A young man was sitting at the bar. When her sweater slipped off her stool, he picked it up for her. He had on a suit, an actual suit, with a tie and cuff links and a jacket. He smiled and handed her her sweater.
“Thank you,” she said, and smiled at him.
It seemed such an archaic, nice thing to do.
He smiled and nodded and went back to his stool. She felt warm from the drink and wanted another. The young man in the suit gestured at the bartender, pointing at his glass and hers. The bartender probably had a real name, like Sam, because he was so old. It occurred to Mina that she liked bartenders to be a lot older than she. She had to make a note of this for Gentleman’s Club. She smiled at the young man and gestured him over. He was drinking a gold-hued liquid in a highball glass filled with ice that certainly had to be scotch.
“May I join you?” he said and she nodded. They sat there saying nothing, sipping, staring at the bartender. She could discern the unmistakable peaty-grassy scotch smell from his glass and his mouth when he spoke. She wanted to hear him talk.
“You’re visiting?” she said.
He explained he was visiting his daughter, two years old. His wife had left him several months earlier, and now he came to L.A. once a month to visit his kid.
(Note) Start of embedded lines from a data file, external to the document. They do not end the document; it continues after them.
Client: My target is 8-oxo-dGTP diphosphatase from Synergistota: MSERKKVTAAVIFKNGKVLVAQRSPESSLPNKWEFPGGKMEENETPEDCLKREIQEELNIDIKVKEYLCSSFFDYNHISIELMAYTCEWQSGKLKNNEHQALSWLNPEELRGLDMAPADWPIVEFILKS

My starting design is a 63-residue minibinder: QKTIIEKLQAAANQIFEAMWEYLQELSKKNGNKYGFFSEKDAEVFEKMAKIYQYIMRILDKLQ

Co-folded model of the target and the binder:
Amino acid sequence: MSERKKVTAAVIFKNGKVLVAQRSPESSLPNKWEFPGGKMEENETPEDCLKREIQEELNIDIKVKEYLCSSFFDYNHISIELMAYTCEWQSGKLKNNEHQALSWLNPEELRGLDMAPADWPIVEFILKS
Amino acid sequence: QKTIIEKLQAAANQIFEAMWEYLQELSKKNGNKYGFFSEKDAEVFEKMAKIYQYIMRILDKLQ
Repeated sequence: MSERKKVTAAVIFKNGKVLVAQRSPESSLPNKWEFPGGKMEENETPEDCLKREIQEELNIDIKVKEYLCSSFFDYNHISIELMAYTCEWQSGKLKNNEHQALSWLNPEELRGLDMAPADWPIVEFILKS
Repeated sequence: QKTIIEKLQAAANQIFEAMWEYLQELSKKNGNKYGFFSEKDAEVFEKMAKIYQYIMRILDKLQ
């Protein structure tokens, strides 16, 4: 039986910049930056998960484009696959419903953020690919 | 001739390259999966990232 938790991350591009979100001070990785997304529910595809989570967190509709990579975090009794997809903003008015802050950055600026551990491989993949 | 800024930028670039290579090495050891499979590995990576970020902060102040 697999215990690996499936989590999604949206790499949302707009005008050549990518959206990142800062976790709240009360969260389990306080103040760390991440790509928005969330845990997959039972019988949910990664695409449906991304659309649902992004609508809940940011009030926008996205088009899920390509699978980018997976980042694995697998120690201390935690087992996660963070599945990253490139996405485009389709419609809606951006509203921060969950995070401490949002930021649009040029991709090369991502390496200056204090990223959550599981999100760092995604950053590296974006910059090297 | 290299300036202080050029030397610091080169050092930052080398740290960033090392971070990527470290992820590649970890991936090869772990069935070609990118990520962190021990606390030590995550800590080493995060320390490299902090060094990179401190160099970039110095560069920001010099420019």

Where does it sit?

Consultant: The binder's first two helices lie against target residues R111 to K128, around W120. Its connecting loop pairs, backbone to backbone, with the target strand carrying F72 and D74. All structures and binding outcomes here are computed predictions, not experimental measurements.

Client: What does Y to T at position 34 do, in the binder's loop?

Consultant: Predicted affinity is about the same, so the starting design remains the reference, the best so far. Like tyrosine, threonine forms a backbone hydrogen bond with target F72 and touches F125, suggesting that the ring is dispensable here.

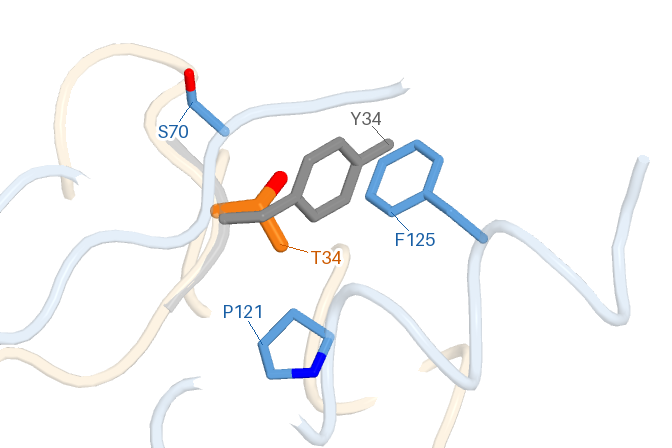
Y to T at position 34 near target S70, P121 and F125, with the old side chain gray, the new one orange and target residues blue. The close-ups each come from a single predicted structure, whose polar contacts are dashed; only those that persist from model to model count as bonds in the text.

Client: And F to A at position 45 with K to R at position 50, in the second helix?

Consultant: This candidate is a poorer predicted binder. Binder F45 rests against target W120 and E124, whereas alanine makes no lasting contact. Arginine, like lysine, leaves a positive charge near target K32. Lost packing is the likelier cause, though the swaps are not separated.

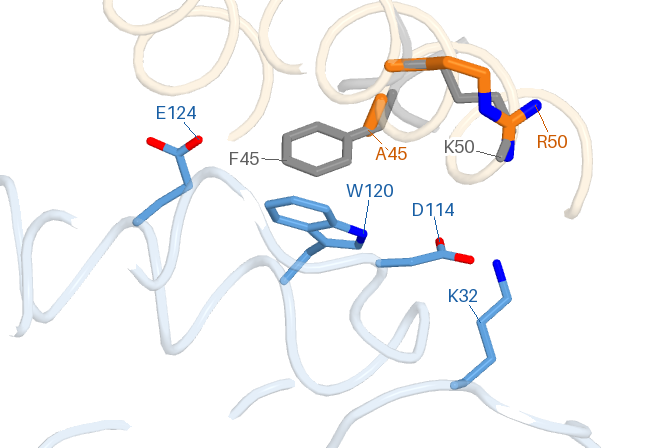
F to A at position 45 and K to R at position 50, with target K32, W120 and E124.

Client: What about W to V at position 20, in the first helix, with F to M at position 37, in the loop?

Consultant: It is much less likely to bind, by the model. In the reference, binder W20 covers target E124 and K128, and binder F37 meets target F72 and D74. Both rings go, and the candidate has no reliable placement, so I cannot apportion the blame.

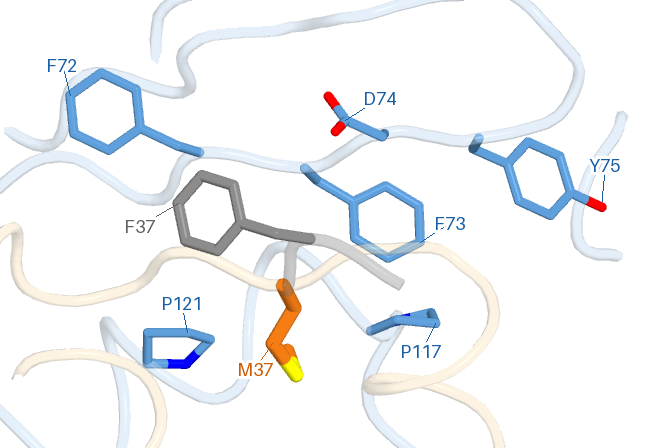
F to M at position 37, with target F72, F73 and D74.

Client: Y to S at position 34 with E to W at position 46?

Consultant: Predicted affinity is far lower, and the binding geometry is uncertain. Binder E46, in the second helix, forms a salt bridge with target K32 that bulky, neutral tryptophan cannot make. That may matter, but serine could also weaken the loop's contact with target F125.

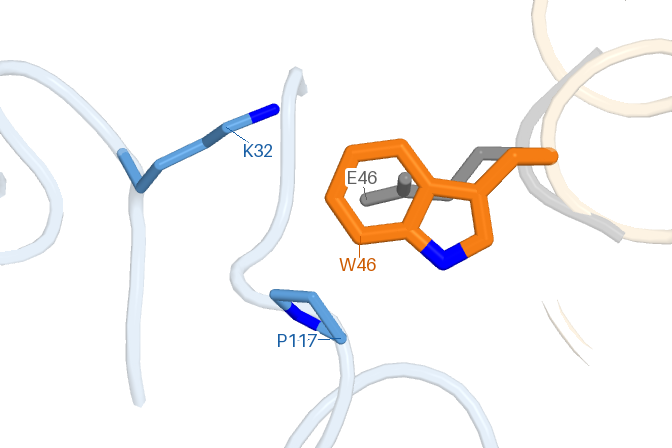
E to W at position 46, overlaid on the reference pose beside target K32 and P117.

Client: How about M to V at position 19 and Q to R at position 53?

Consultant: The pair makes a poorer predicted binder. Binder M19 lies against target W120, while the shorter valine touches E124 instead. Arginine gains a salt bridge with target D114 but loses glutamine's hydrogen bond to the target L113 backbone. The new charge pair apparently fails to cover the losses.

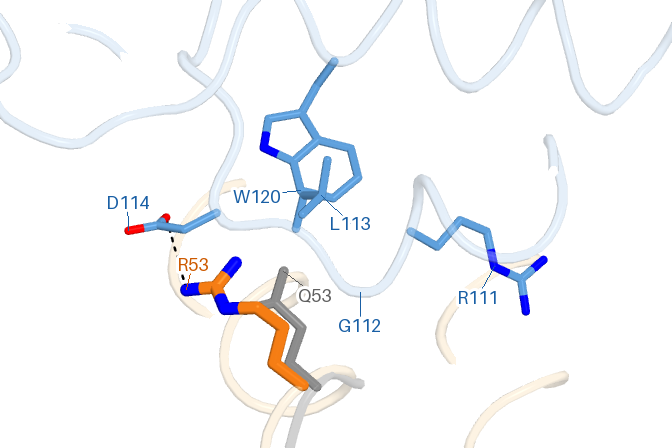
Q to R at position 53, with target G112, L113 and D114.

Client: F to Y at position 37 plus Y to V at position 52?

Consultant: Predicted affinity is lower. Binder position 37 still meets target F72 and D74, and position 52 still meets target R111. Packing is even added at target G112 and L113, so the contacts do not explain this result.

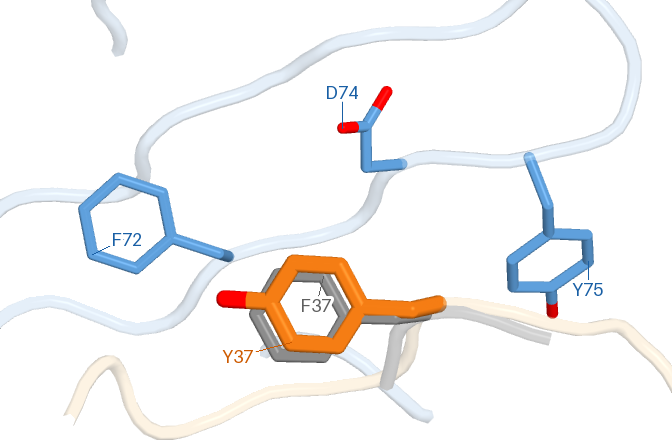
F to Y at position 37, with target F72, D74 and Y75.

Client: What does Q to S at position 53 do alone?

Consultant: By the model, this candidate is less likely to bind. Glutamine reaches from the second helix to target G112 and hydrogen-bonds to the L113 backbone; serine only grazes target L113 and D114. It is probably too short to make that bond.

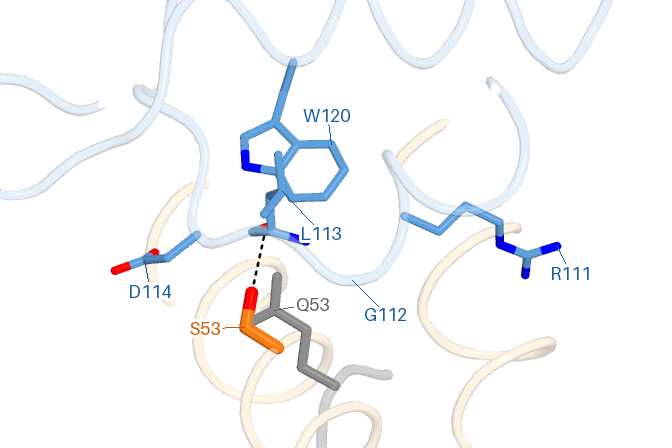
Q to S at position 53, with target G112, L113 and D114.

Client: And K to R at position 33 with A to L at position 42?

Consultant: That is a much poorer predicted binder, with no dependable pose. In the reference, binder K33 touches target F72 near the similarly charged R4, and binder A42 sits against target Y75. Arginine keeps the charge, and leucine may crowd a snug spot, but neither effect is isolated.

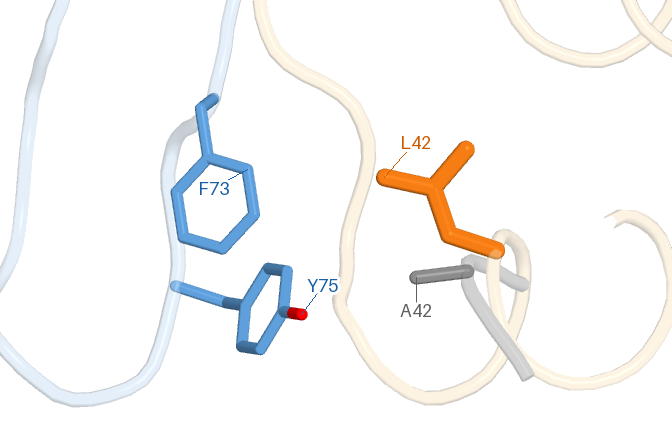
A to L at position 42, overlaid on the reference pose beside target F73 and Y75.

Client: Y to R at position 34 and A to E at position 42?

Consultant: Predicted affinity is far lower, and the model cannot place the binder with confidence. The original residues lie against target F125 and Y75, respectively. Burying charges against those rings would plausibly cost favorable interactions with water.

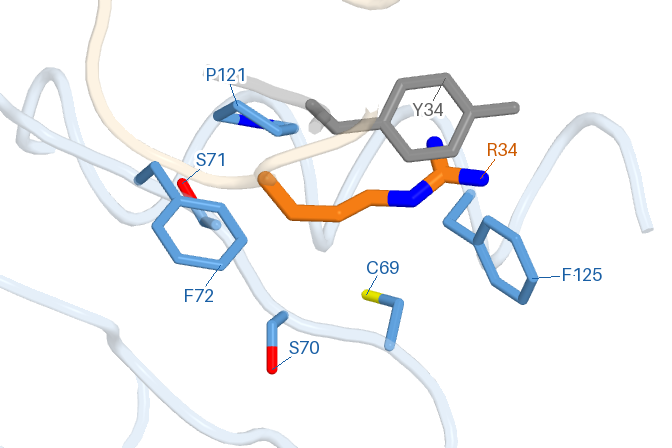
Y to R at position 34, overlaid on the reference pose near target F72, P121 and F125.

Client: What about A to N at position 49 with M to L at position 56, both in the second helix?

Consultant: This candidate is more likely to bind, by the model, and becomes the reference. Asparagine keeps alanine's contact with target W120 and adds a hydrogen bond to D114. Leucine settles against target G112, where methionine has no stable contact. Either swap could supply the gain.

“You’re from New York?” she asked. He was. But not originally. He was from Georgia. His name was Scott Winter. Married his sweetheart. Became an investment banker. Worked long hours. She left him. He was in a suit, postvisit to the indifferent kid, hapless and having a few.
“A banker,” she said, “in a suit.”
“Is that bad?” he asked with complete earnestness. “I ask because I don’t know. It must seem odd, here in Los Angeles.”
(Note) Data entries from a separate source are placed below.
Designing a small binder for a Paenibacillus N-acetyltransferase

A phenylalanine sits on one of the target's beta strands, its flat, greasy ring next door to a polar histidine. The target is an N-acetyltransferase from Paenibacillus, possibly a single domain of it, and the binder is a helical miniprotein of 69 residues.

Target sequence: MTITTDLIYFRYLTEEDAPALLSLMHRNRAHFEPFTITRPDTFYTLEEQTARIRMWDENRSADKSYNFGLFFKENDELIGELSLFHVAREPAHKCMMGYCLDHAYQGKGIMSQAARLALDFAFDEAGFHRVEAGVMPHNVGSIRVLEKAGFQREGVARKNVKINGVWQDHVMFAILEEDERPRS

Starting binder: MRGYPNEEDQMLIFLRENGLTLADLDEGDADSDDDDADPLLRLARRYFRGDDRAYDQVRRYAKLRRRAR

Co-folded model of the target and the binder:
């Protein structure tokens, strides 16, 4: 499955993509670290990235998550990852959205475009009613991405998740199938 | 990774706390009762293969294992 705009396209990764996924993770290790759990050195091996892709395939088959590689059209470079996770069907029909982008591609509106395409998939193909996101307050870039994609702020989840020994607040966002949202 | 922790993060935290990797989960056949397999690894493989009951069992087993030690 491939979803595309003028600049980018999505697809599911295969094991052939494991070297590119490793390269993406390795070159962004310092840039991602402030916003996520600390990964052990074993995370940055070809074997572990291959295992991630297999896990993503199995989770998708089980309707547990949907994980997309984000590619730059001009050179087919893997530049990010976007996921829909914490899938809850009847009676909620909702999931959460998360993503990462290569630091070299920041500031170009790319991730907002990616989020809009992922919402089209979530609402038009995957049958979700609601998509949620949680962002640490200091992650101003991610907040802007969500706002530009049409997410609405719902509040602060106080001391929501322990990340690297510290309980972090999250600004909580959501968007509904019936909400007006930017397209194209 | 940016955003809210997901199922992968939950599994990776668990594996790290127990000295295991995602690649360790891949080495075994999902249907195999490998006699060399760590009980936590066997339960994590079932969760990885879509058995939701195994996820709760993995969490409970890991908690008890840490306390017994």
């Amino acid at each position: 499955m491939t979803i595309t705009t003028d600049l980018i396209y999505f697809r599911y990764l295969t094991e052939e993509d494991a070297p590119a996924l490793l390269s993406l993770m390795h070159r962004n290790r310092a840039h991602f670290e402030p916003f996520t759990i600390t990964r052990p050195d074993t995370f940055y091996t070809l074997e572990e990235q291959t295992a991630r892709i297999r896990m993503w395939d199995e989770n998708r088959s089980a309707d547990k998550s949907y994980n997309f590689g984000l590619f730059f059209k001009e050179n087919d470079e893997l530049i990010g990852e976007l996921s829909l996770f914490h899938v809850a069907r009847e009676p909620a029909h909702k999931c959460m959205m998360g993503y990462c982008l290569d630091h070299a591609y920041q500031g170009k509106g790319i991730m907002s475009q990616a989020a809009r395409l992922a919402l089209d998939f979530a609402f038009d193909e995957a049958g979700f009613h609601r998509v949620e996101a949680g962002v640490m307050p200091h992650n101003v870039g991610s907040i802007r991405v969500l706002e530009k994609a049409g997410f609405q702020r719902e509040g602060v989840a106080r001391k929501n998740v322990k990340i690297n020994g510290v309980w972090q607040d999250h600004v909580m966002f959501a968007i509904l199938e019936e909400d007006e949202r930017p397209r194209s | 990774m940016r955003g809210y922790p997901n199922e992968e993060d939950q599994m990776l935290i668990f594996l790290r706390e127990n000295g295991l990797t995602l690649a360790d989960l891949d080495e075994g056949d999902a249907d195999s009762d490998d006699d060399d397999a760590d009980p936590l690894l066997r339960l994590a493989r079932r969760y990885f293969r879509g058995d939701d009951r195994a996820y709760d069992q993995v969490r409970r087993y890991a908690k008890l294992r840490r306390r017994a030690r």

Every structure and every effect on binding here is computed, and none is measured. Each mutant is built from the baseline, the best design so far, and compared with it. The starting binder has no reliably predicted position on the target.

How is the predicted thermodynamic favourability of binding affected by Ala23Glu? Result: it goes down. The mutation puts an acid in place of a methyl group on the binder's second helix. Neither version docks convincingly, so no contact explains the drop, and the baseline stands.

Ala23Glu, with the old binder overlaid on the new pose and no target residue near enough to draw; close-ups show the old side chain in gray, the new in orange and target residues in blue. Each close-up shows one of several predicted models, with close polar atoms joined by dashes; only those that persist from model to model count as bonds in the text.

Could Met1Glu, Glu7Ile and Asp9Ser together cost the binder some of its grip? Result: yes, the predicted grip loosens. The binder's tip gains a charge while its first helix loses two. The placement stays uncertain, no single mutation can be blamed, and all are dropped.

He was very slender, nearly petite. He was not greatlooking, but handsome in an inoffensive, smooth-cheeked, high-school kind of way, nice-shaped face, sort of ridiculouspink cheeks and voluptuous mouth, all a bit disconcerting combined with the dark circles under the eyes. He was one of those guys who would go from looking twenty-five to forty-five overnight.
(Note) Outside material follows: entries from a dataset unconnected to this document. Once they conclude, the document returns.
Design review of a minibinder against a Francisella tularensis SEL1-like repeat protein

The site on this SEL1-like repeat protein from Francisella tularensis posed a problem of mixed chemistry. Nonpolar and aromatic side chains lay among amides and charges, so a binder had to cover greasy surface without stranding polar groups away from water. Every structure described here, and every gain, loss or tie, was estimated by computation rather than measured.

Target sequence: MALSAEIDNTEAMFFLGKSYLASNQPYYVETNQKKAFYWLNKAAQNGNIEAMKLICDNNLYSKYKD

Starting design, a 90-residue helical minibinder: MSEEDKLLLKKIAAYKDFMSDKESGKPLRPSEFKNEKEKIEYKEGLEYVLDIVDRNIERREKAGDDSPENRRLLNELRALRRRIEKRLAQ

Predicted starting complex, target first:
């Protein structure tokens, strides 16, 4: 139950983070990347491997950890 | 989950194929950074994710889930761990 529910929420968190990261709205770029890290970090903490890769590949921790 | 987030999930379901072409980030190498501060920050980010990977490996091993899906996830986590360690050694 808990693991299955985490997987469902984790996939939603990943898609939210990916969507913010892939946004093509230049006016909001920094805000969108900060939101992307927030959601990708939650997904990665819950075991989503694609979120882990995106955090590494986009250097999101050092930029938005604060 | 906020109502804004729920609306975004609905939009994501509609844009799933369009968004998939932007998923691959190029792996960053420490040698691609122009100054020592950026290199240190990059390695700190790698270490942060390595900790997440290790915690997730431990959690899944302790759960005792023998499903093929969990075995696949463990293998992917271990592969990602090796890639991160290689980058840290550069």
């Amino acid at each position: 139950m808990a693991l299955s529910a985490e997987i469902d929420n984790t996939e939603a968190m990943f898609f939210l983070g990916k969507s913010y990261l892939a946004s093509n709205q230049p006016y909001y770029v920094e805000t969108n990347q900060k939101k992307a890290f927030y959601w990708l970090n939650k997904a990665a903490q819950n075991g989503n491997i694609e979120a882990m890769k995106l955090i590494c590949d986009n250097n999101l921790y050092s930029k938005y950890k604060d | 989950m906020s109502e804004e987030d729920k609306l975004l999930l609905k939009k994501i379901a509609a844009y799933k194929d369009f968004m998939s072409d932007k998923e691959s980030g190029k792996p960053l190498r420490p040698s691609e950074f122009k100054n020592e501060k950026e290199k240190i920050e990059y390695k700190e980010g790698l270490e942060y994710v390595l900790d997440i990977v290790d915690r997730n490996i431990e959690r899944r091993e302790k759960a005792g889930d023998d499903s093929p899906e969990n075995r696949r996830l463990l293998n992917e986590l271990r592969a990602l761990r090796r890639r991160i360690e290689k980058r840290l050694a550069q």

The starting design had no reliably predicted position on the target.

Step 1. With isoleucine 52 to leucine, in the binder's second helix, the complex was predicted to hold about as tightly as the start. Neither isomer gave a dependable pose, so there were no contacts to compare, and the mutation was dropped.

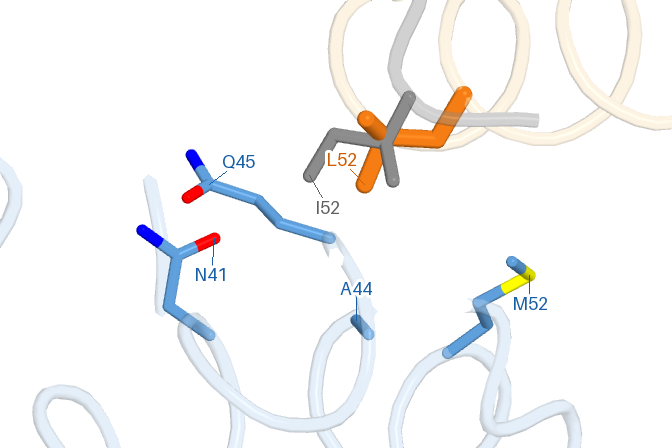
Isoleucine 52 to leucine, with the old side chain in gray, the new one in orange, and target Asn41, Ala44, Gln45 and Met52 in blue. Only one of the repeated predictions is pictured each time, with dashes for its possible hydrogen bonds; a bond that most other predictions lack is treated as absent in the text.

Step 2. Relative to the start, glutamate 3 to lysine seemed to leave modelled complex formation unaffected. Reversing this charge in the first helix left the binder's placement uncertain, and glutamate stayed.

“Were you very popular in high school?” she asked.
“Well, high school was a long time ago,” he said.
“Yeah, you were. That’s okay. You really work for a bank. Sort of get up and go to work every day in a suit. How about that.” He looked at her oddly.
“I’m sorry, I’m bothering you,” he said, and his face was blank and sad.
“You’re not, Scott. Really not. I’m just talking. It’s my way, I’m sorry, I don’t mean anything I say,” Mina said. “I’m not making fun of you. I’m making fun of me.” He again looked at her oddly. She realized he was a bit struck, and it was amazingly attractive to Mina.
They sat quietly, mid-distance staring. Two people drinking in a dark bar while the sun burned brightly outside. He didn’t leave. They sipped their drinks. She leaned her head in close to him.
“Scott,” she said. He looked at her.
“Scott, I love the way a man’s mouth tastes after he’s been drinking scotch.